General Investigations
History and examination findings may reveal the underlying cause. General investigations can be used to confirm or indicate the possible aetiology.
■ Urine dipstick
Will be strongly positive for protein in nephrotic syndrome. If so, a 24-hour urine collection for protein should be undertaken: more than 3.5 g/24 h is indicative of nephrotic syndrome.
■ FBC
A raised white count may indicate an infective aetiology but a differential white count is more specific.
■ U&Es
Elevated urea and creatinine implies severe renal impairment, and may occur as a component of hepatorenal syndrome, which is renal impairment secondary to liver failure.
■ LFTs
May be deranged in the presence of liver disease.
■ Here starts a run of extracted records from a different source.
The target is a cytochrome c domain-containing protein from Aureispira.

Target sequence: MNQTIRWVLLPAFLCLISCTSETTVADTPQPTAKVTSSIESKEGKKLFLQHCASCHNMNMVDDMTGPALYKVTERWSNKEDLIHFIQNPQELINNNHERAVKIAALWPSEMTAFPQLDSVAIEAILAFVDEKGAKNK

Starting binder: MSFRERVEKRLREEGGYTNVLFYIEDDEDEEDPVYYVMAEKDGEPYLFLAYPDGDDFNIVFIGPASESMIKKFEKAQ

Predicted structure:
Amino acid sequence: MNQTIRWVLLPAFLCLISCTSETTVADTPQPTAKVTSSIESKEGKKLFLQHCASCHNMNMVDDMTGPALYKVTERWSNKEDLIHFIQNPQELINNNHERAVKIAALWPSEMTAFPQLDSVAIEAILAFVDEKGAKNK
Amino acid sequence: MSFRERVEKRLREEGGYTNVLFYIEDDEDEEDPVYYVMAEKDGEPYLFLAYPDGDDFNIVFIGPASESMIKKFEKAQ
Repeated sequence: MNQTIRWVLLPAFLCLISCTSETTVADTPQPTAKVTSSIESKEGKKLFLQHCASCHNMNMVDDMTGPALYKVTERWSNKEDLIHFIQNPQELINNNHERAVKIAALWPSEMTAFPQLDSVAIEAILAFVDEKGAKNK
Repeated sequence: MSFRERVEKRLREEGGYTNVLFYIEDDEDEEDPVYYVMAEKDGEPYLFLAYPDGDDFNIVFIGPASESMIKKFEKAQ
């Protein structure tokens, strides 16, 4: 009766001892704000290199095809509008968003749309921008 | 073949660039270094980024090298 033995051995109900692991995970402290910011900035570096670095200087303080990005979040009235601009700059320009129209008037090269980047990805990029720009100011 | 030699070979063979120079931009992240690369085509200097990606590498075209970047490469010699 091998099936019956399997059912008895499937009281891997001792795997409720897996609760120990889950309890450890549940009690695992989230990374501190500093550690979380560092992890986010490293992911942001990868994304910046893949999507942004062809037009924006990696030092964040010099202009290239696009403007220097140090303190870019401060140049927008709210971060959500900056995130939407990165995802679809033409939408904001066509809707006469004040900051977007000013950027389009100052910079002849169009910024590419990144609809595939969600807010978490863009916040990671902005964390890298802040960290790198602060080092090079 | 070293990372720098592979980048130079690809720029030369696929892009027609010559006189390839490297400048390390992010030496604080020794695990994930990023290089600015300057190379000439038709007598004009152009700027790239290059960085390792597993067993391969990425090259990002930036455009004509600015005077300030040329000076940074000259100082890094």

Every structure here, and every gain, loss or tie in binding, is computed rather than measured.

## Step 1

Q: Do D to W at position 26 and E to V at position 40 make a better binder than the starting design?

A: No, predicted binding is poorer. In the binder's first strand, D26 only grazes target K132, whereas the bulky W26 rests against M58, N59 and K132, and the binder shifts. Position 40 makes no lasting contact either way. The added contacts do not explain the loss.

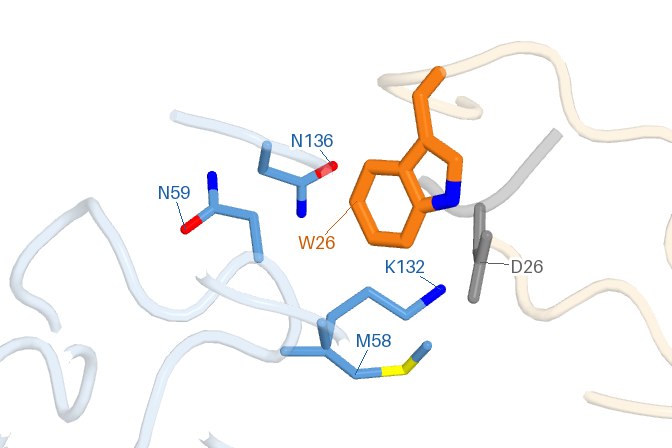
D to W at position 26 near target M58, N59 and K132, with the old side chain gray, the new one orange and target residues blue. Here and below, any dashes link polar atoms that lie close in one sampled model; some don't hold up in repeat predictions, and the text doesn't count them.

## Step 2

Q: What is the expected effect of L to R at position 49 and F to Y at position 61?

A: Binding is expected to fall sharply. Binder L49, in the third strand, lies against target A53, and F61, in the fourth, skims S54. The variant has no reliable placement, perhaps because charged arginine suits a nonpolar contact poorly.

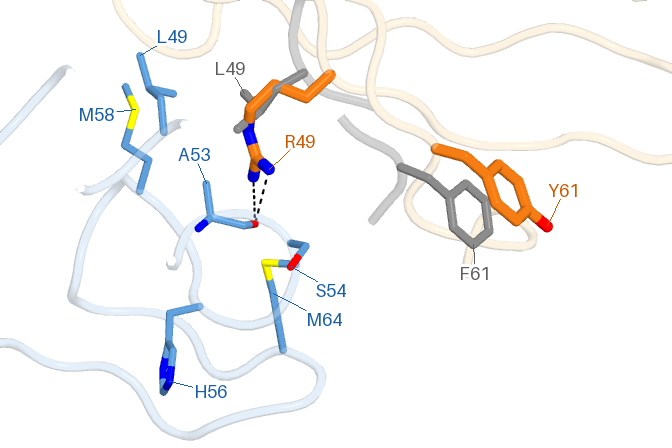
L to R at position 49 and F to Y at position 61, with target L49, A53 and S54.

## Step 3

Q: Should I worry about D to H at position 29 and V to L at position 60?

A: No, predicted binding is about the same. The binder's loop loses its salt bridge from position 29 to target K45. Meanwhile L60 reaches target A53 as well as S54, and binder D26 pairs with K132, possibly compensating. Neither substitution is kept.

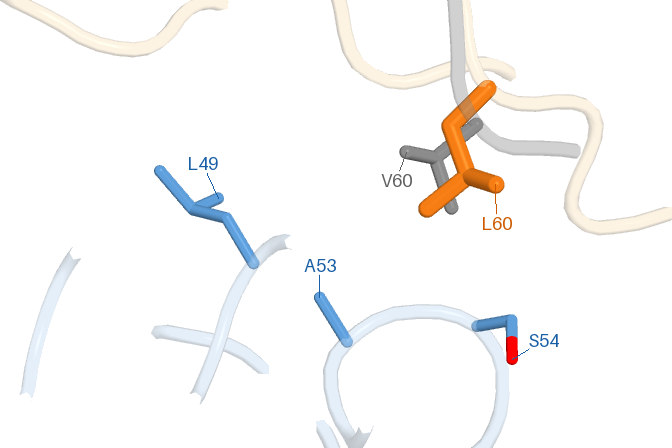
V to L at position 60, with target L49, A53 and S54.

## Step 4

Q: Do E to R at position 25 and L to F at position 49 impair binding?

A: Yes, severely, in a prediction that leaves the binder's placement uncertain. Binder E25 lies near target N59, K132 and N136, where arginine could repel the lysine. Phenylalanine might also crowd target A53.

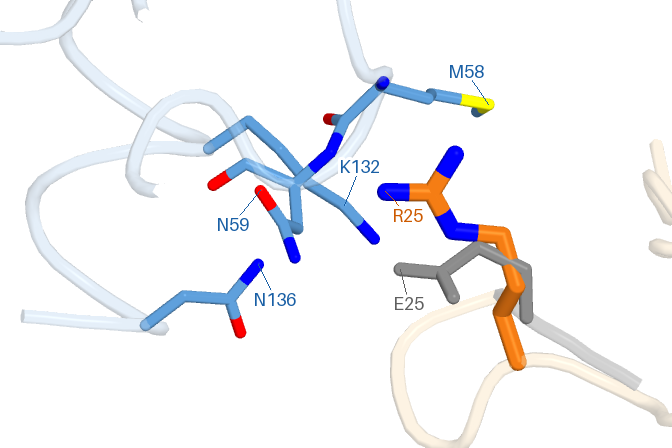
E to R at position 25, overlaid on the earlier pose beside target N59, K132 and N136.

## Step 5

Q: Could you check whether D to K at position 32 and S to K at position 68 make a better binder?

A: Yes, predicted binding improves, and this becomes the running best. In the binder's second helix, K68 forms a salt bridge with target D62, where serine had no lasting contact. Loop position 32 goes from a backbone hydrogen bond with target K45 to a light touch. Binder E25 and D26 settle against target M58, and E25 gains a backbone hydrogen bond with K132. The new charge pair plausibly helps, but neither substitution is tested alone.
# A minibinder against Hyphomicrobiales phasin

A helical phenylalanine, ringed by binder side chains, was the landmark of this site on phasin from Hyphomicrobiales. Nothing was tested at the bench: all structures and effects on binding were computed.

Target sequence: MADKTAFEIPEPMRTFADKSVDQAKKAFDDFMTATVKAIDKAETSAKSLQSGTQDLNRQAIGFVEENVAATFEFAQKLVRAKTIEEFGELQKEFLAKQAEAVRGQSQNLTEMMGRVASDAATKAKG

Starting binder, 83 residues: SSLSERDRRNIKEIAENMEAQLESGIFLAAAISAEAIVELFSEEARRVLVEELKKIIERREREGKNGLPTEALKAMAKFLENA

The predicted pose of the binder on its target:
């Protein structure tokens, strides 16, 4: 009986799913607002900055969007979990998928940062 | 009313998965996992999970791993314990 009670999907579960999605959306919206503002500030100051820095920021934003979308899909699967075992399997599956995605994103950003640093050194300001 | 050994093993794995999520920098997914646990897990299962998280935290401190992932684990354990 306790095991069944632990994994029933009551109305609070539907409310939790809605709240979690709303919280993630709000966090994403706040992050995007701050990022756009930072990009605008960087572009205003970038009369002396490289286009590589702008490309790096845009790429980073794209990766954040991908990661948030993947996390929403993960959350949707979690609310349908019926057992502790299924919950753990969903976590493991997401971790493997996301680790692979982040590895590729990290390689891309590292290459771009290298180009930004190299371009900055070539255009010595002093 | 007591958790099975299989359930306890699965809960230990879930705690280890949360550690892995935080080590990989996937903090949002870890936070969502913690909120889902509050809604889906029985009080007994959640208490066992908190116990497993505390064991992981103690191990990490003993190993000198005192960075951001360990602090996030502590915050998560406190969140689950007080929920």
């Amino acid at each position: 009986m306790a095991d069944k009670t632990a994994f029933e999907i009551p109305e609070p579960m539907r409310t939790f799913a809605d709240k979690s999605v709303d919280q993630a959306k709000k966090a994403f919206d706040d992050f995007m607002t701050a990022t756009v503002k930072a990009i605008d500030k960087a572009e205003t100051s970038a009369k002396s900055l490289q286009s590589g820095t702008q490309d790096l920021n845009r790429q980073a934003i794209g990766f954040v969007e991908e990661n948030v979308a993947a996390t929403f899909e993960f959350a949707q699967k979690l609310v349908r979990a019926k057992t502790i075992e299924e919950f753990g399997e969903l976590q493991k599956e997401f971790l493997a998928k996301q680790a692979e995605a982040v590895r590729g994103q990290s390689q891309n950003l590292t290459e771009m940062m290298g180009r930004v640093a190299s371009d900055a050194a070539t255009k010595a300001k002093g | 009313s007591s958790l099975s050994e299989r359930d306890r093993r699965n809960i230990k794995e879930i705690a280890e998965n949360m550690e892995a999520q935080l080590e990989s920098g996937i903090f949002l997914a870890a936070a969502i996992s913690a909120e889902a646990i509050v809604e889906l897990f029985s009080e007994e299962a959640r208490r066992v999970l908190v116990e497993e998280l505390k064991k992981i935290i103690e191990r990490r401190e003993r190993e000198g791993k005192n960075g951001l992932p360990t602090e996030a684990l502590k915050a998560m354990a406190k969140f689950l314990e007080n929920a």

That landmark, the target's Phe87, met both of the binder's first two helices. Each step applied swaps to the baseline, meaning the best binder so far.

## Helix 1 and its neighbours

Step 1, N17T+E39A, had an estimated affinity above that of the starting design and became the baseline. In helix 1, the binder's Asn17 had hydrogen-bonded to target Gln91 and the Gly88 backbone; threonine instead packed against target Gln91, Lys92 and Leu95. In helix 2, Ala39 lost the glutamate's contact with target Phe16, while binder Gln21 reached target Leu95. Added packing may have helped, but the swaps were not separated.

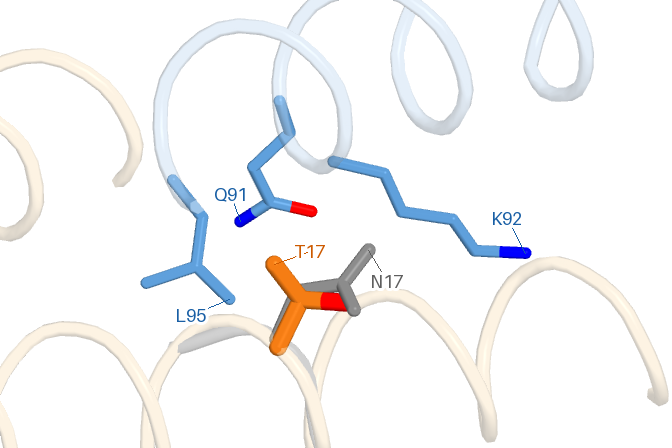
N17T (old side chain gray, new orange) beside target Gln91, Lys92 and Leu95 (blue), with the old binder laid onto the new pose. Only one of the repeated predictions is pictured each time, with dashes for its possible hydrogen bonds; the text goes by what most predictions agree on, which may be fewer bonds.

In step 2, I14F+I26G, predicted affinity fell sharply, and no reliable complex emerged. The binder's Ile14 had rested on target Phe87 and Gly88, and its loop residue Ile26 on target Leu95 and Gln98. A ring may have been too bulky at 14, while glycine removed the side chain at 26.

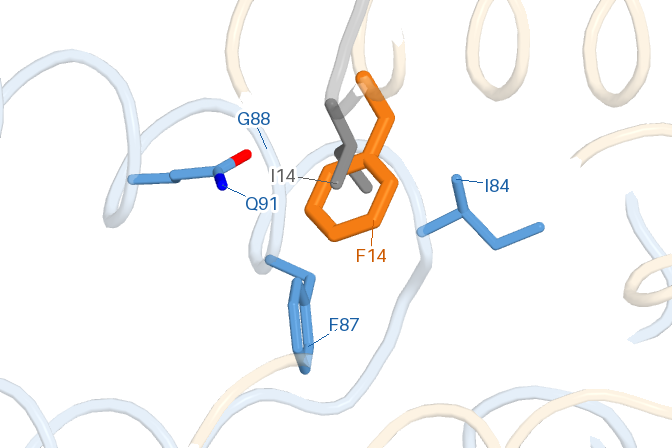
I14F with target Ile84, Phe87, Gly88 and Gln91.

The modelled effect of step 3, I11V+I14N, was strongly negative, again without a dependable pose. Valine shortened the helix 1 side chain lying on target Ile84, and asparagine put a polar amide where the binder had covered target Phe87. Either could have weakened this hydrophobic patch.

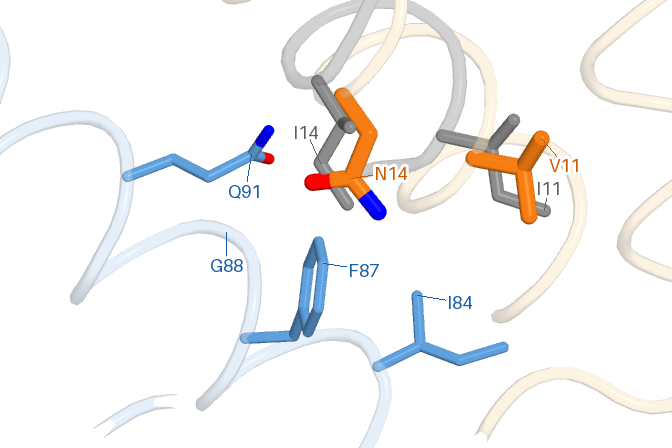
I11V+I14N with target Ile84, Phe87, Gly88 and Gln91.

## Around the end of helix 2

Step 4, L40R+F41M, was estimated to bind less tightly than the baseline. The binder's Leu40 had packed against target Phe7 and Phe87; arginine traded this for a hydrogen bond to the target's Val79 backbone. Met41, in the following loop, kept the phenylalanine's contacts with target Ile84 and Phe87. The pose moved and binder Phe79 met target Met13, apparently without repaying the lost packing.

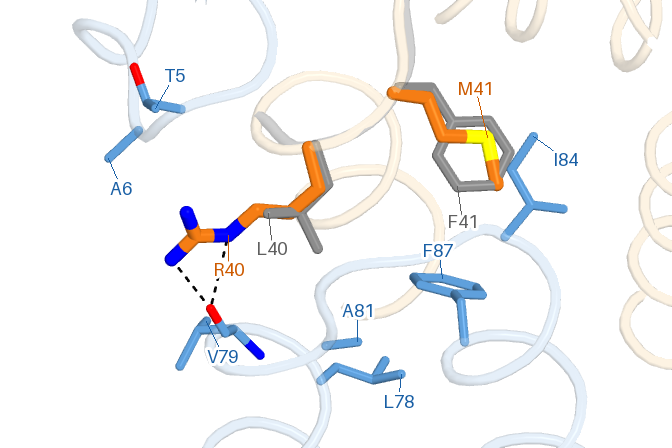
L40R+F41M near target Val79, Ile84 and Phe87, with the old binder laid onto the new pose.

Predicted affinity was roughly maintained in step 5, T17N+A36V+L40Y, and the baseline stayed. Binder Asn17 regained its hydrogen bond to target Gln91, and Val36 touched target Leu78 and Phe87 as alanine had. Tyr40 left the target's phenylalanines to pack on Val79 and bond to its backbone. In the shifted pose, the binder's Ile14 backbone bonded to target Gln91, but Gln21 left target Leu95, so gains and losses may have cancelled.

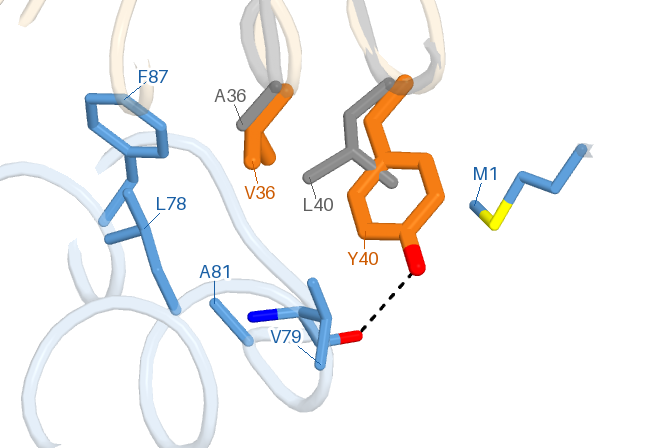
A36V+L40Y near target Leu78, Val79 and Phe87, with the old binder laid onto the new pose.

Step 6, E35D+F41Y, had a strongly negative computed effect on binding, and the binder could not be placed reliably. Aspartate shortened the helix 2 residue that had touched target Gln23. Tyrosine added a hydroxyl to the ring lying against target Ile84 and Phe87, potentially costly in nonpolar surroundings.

The serum albumin will be able to indicate hypoalbuminaemia but the underlying cause must still be sought.
■ CXR
Findings suggestive of cardiac failure are cardiomegaly, upper venous diversion of blood, the presence of Kerley B lines, pulmonary oedema and pleural effusions. Occasionally, the presence of carcinoma may be suggested by a lesion in the lung fields.
■ US abdomen/pelvis
In addition to confirming the presence of ascites, US will detect any intra-abdominal masses that are not palpable on clinical examination, and visualise fatty deposits in the liver in the presence of cirrhosis. Dilated collateral veins may be seen in conditions that result in obstruction of the venous outflow of the liver, including cirrhosis and Budd–Chiari syndrome.
■ Abdominal paracentesis
Aspiration of the ascitic fluid is very useful to help determine the underlying cause. A sample should be sent to microbiology, clinical chemistry and pathology.
Ascitic fluid
Appearance
Chylous
The milky white appearance of chylous ascites is due to obstruction of the lymphatic ducts.
Bile-stained
Is suggestive of bile peritonitis.
Haemorrhagic
Can occur in malignancy, trauma and TB.
Straw-coloured
The usual appearance with most other causes.
Biochemistry
Protein
The ascitic protein levels are often used to classify the ascites as a transudate or an exudate; however this may not always be reliable. A transudate would be ascitic fluid with the protein concentration of less than 25 g/L in the sample or 11 g/L lower than the serum protein level, while an exudate is the opposite.
Amylase
Usually elevated in pancreatic ascites.
Glucose
Low in bacterial infections.
Triglyceride
Elevated in chylous ascites; may indicate obstruction of drainage of the thoracic duct.
Bilirubin
Elevated in bile ascites.
Microbiology
Gram and Ziehl–Neelsen staining with cultures may be positive with a bacterial aetiology.
Cytology
WCC
Neutrophilia is suggestive of a bacterial peritonitis, while tuberculous peritonitis usually results in a lymphocytosis. Malignant cells may be identified and a primary source may possibly be located.
Specific Investigations
■ Echocardiography
Cardiac failure will manifest as a dilated and poorly contracting ventricle with a reduced ejection fraction. A pericardial effusion is visible as an echo-free space between the left ventricle and the pericardium. Tricuspid regurgitation can be visualised with colour-flow Doppler imaging.
■ Liver biopsy
Will be able to confirm and may be able to ascertain the underlying cause of liver cirrhosis.
■ Renal biopsy
Reveals the underlying cause of nephrotic syndrome.
■ Portal venography
Is indicated if obstruction to the venous outflow of the liver is suspected and can confirm Budd–Chiari syndrome and veno-occlusive disease.